Data to use section start

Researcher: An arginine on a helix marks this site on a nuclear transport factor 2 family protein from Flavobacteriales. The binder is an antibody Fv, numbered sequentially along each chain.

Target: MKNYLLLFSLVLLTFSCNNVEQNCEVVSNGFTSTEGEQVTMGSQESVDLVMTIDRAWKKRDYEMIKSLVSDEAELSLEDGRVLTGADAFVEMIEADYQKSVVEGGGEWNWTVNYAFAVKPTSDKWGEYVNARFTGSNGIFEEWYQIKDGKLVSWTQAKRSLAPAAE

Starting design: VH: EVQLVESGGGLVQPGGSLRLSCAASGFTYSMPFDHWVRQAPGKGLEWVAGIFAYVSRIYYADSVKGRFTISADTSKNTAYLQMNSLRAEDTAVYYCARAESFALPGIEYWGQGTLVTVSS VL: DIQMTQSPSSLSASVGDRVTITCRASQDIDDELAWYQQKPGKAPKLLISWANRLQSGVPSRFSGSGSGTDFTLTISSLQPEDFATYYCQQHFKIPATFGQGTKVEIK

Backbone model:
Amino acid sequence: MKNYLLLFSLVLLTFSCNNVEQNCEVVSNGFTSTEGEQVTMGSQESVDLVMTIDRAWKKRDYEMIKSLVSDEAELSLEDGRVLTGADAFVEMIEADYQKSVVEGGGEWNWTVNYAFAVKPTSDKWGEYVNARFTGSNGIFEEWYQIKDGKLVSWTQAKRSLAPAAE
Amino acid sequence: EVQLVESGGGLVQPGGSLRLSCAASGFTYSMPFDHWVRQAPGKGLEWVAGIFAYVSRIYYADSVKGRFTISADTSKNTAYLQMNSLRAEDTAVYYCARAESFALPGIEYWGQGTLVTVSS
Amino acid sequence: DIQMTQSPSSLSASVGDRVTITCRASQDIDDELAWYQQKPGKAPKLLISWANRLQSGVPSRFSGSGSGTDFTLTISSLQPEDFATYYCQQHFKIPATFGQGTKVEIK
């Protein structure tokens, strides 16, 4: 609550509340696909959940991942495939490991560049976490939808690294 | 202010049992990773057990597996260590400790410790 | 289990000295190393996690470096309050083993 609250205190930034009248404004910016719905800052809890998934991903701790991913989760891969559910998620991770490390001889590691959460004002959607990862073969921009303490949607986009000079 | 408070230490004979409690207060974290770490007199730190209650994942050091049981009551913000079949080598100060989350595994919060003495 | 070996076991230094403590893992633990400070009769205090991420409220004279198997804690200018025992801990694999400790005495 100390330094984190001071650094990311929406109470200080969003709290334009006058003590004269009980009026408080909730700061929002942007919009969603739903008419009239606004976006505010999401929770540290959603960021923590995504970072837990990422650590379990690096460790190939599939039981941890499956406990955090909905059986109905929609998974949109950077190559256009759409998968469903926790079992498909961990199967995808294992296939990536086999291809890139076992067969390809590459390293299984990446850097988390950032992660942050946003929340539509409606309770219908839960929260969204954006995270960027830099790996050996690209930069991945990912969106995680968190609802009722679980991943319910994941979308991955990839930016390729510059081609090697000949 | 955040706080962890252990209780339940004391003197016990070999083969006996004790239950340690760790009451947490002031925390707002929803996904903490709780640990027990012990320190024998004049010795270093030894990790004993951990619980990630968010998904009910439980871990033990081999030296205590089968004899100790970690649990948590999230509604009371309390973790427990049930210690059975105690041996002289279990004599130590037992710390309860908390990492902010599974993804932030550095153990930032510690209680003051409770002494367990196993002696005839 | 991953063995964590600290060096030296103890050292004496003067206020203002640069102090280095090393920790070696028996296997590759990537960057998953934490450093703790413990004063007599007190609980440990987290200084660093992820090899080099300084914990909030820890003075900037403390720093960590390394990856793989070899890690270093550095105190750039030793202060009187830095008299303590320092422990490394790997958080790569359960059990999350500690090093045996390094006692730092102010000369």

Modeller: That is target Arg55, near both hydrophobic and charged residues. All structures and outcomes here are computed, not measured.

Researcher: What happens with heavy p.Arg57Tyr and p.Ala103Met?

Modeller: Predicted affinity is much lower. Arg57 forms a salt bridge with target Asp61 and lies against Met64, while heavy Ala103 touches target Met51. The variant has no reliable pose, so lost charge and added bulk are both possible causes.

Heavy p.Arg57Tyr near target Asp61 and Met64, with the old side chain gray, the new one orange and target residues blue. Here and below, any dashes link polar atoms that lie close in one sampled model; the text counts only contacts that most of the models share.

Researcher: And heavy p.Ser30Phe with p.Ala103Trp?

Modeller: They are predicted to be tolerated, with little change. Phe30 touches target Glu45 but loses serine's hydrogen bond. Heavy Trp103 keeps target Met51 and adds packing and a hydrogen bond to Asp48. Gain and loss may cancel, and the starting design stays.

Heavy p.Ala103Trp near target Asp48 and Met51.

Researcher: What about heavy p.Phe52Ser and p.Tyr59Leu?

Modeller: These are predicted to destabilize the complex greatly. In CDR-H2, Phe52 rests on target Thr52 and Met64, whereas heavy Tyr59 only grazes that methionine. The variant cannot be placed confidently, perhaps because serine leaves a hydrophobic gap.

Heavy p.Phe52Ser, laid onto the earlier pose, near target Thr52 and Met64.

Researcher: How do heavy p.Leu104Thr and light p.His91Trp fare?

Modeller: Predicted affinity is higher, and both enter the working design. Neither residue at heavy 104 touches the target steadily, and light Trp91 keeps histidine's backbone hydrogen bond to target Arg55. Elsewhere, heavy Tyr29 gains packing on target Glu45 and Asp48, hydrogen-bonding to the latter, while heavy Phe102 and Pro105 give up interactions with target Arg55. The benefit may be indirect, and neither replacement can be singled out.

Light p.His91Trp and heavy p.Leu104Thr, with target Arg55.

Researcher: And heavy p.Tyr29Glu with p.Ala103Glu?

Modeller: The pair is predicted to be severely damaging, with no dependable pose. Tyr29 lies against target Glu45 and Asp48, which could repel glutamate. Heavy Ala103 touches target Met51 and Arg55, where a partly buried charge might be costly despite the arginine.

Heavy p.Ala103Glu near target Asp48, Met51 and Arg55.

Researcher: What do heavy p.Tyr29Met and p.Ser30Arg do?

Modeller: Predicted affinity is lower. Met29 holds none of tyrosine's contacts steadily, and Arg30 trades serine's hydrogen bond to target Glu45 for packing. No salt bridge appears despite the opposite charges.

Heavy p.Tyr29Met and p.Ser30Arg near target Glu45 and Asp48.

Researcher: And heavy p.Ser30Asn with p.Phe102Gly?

Data to use section end

Action item:
The data above should be output exactly, with each line intact.

Exercise result:
Researcher: An arginine on a helix marks this site on a nuclear transport factor 2 family protein from Flavobacteriales. The binder is an antibody Fv, numbered sequentially along each chain.

Target: MKNYLLLFSLVLLTFSCNNVEQNCEVVSNGFTSTEGEQVTMGSQESVDLVMTIDRAWKKRDYEMIKSLVSDEAELSLEDGRVLTGADAFVEMIEADYQKSVVEGGGEWNWTVNYAFAVKPTSDKWGEYVNARFTGSNGIFEEWYQIKDGKLVSWTQAKRSLAPAAE

Starting design: VH: EVQLVESGGGLVQPGGSLRLSCAASGFTYSMPFDHWVRQAPGKGLEWVAGIFAYVSRIYYADSVKGRFTISADTSKNTAYLQMNSLRAEDTAVYYCARAESFALPGIEYWGQGTLVTVSS VL: DIQMTQSPSSLSASVGDRVTITCRASQDIDDELAWYQQKPGKAPKLLISWANRLQSGVPSRFSGSGSGTDFTLTISSLQPEDFATYYCQQHFKIPATFGQGTKVEIK

Backbone model:
Amino acid sequence: MKNYLLLFSLVLLTFSCNNVEQNCEVVSNGFTSTEGEQVTMGSQESVDLVMTIDRAWKKRDYEMIKSLVSDEAELSLEDGRVLTGADAFVEMIEADYQKSVVEGGGEWNWTVNYAFAVKPTSDKWGEYVNARFTGSNGIFEEWYQIKDGKLVSWTQAKRSLAPAAE
Amino acid sequence: EVQLVESGGGLVQPGGSLRLSCAASGFTYSMPFDHWVRQAPGKGLEWVAGIFAYVSRIYYADSVKGRFTISADTSKNTAYLQMNSLRAEDTAVYYCARAESFALPGIEYWGQGTLVTVSS
Amino acid sequence: DIQMTQSPSSLSASVGDRVTITCRASQDIDDELAWYQQKPGKAPKLLISWANRLQSGVPSRFSGSGSGTDFTLTISSLQPEDFATYYCQQHFKIPATFGQGTKVEIK
């Protein structure tokens, strides 16, 4: 609550509340696909959940991942495939490991560049976490939808690294 | 202010049992990773057990597996260590400790410790 | 289990000295190393996690470096309050083993 609250205190930034009248404004910016719905800052809890998934991903701790991913989760891969559910998620991770490390001889590691959460004002959607990862073969921009303490949607986009000079 | 408070230490004979409690207060974290770490007199730190209650994942050091049981009551913000079949080598100060989350595994919060003495 | 070996076991230094403590893992633990400070009769205090991420409220004279198997804690200018025992801990694999400790005495 100390330094984190001071650094990311929406109470200080969003709290334009006058003590004269009980009026408080909730700061929002942007919009969603739903008419009239606004976006505010999401929770540290959603960021923590995504970072837990990422650590379990690096460790190939599939039981941890499956406990955090909905059986109905929609998974949109950077190559256009759409998968469903926790079992498909961990199967995808294992296939990536086999291809890139076992067969390809590459390293299984990446850097988390950032992660942050946003929340539509409606309770219908839960929260969204954006995270960027830099790996050996690209930069991945990912969106995680968190609802009722679980991943319910994941979308991955990839930016390729510059081609090697000949 | 955040706080962890252990209780339940004391003197016990070999083969006996004790239950340690760790009451947490002031925390707002929803996904903490709780640990027990012990320190024998004049010795270093030894990790004993951990619980990630968010998904009910439980871990033990081999030296205590089968004899100790970690649990948590999230509604009371309390973790427990049930210690059975105690041996002289279990004599130590037992710390309860908390990492902010599974993804932030550095153990930032510690209680003051409770002494367990196993002696005839 | 991953063995964590600290060096030296103890050292004496003067206020203002640069102090280095090393920790070696028996296997590759990537960057998953934490450093703790413990004063007599007190609980440990987290200084660093992820090899080099300084914990909030820890003075900037403390720093960590390394990856793989070899890690270093550095105190750039030793202060009187830095008299303590320092422990490394790997958080790569359960059990999350500690090093045996390094006692730092102010000369």

Modeller: That is target Arg55, near both hydrophobic and charged residues. All structures and outcomes here are computed, not measured.

Researcher: What happens with heavy p.Arg57Tyr and p.Ala103Met?

Modeller: Predicted affinity is much lower. Arg57 forms a salt bridge with target Asp61 and lies against Met64, while heavy Ala103 touches target Met51. The variant has no reliable pose, so lost charge and added bulk are both possible causes.

Heavy p.Arg57Tyr near target Asp61 and Met64, with the old side chain gray, the new one orange and target residues blue. Here and below, any dashes link polar atoms that lie close in one sampled model; the text counts only contacts that most of the models share.

Researcher: And heavy p.Ser30Phe with p.Ala103Trp?

Modeller: They are predicted to be tolerated, with little change. Phe30 touches target Glu45 but loses serine's hydrogen bond. Heavy Trp103 keeps target Met51 and adds packing and a hydrogen bond to Asp48. Gain and loss may cancel, and the starting design stays.

Heavy p.Ala103Trp near target Asp48 and Met51.

Researcher: What about heavy p.Phe52Ser and p.Tyr59Leu?

Modeller: These are predicted to destabilize the complex greatly. In CDR-H2, Phe52 rests on target Thr52 and Met64, whereas heavy Tyr59 only grazes that methionine. The variant cannot be placed confidently, perhaps because serine leaves a hydrophobic gap.

Heavy p.Phe52Ser, laid onto the earlier pose, near target Thr52 and Met64.

Researcher: How do heavy p.Leu104Thr and light p.His91Trp fare?

Modeller: Predicted affinity is higher, and both enter the working design. Neither residue at heavy 104 touches the target steadily, and light Trp91 keeps histidine's backbone hydrogen bond to target Arg55. Elsewhere, heavy Tyr29 gains packing on target Glu45 and Asp48, hydrogen-bonding to the latter, while heavy Phe102 and Pro105 give up interactions with target Arg55. The benefit may be indirect, and neither replacement can be singled out.

Light p.His91Trp and heavy p.Leu104Thr, with target Arg55.

Researcher: And heavy p.Tyr29Glu with p.Ala103Glu?

Modeller: The pair is predicted to be severely damaging, with no dependable pose. Tyr29 lies against target Glu45 and Asp48, which could repel glutamate. Heavy Ala103 touches target Met51 and Arg55, where a partly buried charge might be costly despite the arginine.

Heavy p.Ala103Glu near target Asp48, Met51 and Arg55.

Researcher: What do heavy p.Tyr29Met and p.Ser30Arg do?

Modeller: Predicted affinity is lower. Met29 holds none of tyrosine's contacts steadily, and Arg30 trades serine's hydrogen bond to target Glu45 for packing. No salt bridge appears despite the opposite charges.

Heavy p.Tyr29Met and p.Ser30Arg near target Glu45 and Asp48.

Researcher: And heavy p.Ser30Asn with p.Phe102Gly?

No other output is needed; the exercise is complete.